“In a remote area of Nepal, an eight-year-old boy is carried into a tiny hospital by his grandparents. The boy has fallen from a height and sustained a complex fracture in his elbow. Treating the injury will require resetting and stabilizing bones, but this involves a specialized surgery and medical hardware not available to the only doctor in the area, whose hospital is hours away from the nearest city or specialist. Worse yet, the boy’s circulation has been impeded by the fracture, and without treatment, he will lose the use of his hand and forearm.
The doctor does what he can to set the bones and stabilize them, which he does by sedating the boy himself (there are no anesthesiologists where he works), setting the bones, and stabilizing the fracture with metal wiring, all while taking direction from an open textbook.

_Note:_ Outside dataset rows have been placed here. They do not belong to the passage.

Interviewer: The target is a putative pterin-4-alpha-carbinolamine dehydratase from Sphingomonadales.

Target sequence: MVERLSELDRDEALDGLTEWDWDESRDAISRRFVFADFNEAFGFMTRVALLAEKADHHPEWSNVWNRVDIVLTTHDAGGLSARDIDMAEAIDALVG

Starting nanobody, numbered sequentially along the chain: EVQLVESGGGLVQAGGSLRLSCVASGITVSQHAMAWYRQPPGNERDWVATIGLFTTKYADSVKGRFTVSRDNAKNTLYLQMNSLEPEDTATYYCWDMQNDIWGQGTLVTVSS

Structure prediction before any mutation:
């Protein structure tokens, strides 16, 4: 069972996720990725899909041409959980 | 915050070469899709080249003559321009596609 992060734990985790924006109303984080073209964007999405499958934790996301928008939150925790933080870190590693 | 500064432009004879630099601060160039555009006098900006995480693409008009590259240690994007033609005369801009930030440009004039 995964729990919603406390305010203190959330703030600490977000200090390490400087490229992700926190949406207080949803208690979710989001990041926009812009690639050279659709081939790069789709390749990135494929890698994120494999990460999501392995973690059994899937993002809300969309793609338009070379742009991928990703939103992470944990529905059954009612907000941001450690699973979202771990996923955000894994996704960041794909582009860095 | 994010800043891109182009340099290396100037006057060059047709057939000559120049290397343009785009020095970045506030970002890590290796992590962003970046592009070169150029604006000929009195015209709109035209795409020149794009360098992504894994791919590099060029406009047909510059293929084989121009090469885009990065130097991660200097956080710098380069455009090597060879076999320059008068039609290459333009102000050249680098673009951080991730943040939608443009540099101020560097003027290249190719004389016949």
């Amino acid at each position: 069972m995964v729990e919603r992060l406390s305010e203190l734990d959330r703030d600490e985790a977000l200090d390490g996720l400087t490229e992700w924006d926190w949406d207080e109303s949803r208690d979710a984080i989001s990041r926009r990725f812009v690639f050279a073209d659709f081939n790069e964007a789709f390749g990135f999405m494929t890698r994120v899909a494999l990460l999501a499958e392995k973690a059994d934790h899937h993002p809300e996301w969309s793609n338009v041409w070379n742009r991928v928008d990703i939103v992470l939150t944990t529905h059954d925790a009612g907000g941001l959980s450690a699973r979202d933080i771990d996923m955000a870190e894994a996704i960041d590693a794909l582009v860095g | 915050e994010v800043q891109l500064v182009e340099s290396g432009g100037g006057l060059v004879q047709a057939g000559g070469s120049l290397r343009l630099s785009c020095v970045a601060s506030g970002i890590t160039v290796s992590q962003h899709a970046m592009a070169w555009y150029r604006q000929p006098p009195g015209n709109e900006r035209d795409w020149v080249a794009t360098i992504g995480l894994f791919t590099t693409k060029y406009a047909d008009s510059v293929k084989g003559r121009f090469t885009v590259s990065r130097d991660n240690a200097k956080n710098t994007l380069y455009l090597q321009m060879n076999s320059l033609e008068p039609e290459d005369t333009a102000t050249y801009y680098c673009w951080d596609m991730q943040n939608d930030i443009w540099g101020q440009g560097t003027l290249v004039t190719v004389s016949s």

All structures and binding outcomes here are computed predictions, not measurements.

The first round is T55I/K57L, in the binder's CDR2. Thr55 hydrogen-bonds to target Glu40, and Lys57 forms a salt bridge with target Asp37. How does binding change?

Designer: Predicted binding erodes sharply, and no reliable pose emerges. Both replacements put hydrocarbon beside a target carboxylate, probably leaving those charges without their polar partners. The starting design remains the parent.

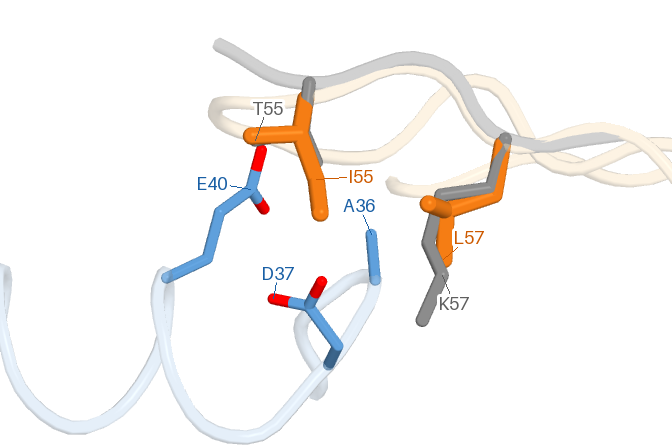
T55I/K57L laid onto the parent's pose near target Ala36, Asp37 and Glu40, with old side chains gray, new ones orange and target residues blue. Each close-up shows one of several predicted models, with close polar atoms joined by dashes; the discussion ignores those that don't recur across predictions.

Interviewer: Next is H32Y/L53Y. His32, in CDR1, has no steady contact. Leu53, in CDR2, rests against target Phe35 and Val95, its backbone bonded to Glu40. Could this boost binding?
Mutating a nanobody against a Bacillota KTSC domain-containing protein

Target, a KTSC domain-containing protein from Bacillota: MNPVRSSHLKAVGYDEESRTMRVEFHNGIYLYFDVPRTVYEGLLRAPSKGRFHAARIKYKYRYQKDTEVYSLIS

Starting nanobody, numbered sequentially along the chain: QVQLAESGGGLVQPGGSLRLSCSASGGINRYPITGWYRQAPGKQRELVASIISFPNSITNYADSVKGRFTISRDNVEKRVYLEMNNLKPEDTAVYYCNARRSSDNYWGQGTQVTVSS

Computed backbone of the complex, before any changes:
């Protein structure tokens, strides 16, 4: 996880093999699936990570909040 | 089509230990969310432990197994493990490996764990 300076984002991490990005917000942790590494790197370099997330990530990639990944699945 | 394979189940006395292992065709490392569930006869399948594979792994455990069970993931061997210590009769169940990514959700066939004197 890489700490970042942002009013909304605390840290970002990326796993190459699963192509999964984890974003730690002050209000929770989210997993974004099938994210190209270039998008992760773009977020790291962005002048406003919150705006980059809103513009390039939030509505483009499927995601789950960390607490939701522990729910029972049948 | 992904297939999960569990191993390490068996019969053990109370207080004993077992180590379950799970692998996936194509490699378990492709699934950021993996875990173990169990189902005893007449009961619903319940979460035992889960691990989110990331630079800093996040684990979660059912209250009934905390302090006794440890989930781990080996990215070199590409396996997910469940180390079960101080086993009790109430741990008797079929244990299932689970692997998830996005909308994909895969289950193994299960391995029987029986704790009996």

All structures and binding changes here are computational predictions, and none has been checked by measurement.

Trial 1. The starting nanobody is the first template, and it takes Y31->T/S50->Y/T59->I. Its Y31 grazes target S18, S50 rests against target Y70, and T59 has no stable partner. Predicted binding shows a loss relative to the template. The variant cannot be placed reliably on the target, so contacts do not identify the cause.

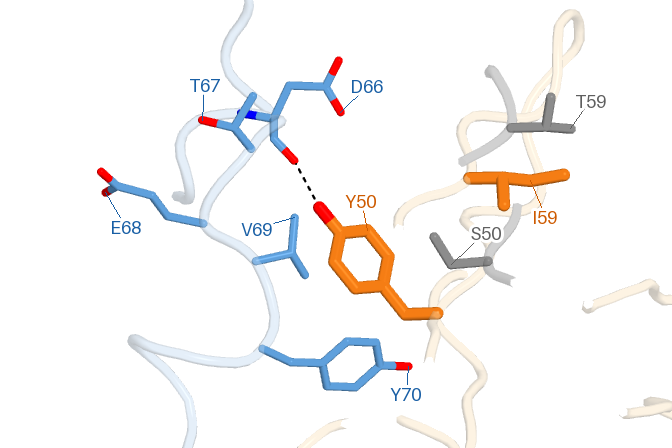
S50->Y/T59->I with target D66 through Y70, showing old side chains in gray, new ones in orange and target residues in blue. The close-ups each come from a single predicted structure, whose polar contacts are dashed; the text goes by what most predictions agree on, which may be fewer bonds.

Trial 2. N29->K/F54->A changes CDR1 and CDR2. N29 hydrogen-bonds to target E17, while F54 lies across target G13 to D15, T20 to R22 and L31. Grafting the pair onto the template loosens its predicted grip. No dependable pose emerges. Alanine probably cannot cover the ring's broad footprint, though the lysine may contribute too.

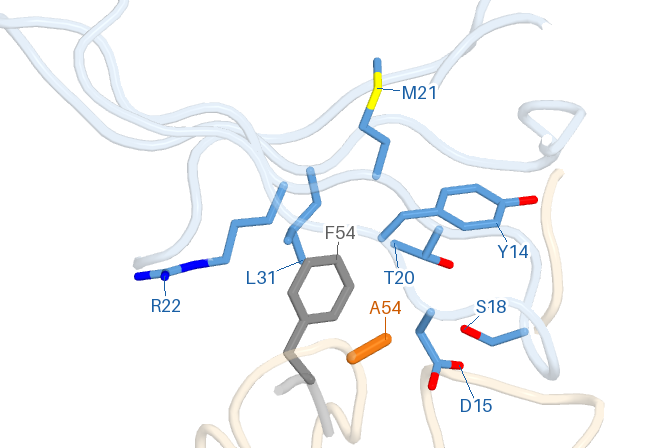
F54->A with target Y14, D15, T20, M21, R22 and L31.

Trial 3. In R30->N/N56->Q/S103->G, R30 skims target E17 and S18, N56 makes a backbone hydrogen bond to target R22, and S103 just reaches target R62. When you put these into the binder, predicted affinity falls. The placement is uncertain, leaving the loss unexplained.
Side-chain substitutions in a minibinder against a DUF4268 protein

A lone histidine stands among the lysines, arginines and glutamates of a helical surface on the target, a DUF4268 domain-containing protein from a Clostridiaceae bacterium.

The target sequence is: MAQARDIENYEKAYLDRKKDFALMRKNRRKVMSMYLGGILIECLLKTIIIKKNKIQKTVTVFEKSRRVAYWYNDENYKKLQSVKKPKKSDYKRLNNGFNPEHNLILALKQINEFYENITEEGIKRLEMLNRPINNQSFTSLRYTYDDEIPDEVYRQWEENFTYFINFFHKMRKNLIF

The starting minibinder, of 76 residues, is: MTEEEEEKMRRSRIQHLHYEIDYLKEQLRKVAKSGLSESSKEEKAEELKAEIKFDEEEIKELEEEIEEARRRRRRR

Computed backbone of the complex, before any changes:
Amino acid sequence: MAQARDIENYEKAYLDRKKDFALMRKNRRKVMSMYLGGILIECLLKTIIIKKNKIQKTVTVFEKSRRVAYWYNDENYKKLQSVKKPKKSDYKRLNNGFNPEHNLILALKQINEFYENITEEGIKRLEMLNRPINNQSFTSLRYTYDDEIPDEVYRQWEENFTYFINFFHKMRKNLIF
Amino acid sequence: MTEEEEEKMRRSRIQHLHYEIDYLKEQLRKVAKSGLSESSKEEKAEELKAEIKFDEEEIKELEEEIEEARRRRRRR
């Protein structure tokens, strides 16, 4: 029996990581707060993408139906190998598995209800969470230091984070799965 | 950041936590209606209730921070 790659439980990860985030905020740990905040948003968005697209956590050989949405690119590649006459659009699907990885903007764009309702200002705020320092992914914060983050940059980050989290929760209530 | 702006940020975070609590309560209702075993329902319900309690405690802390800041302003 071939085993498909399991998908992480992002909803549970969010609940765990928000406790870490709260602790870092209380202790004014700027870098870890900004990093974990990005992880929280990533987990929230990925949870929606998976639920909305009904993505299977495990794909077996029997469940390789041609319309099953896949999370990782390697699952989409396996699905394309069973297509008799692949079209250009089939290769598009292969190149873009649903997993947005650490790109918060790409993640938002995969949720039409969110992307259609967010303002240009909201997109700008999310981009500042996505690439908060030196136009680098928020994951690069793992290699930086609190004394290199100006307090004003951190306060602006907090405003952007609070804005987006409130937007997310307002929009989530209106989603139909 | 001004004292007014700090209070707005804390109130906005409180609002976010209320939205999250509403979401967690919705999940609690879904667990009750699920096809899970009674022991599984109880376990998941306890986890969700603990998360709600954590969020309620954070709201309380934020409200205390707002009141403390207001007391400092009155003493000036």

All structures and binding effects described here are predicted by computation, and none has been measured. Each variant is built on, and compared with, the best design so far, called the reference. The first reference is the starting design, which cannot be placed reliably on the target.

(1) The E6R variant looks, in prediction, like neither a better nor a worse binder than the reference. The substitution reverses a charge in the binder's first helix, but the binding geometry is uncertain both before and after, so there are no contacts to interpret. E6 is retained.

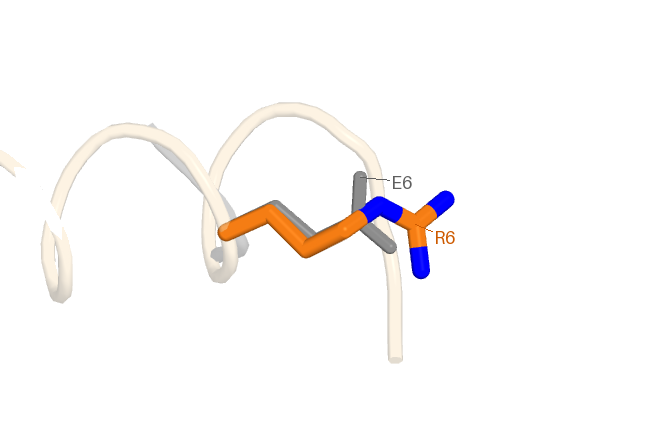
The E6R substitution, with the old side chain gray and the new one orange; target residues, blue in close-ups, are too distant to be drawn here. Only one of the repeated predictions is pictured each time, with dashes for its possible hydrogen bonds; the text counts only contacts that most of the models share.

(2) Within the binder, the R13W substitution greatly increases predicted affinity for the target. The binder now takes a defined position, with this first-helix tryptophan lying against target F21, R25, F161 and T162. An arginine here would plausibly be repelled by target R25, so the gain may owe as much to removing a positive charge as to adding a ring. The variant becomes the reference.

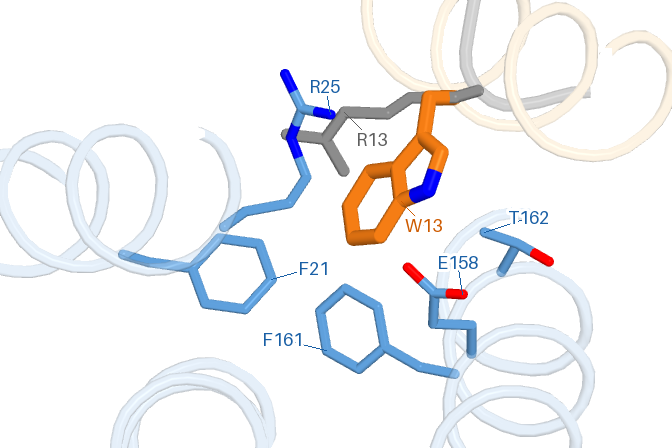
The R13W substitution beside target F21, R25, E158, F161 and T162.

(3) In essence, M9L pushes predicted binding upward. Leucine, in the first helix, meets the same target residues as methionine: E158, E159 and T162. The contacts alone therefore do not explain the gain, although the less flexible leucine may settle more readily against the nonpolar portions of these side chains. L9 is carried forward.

Incredibly, the surgery is a success. The boy will make a full recovery.
A week after the operation, Professor Karl Stobbe at McMaster University looks over post-operation x-rays from the case. Glancing over his shoulder, his colleague, an orthopedic surgeon, remarks, “That’s honestly as good a job as I could’ve done.”
It’s an incredible feat of medical resilience and resourcefulness that Stobbe says he has witnessed many times. For the past three years, Stobbe has been working with Nepal’s Patan Academy of Health Sciences to build the country’s capacity to train doctors for practice in rural areas, an effort that will have an enormous impact on the wellbeing of those living in these areas.”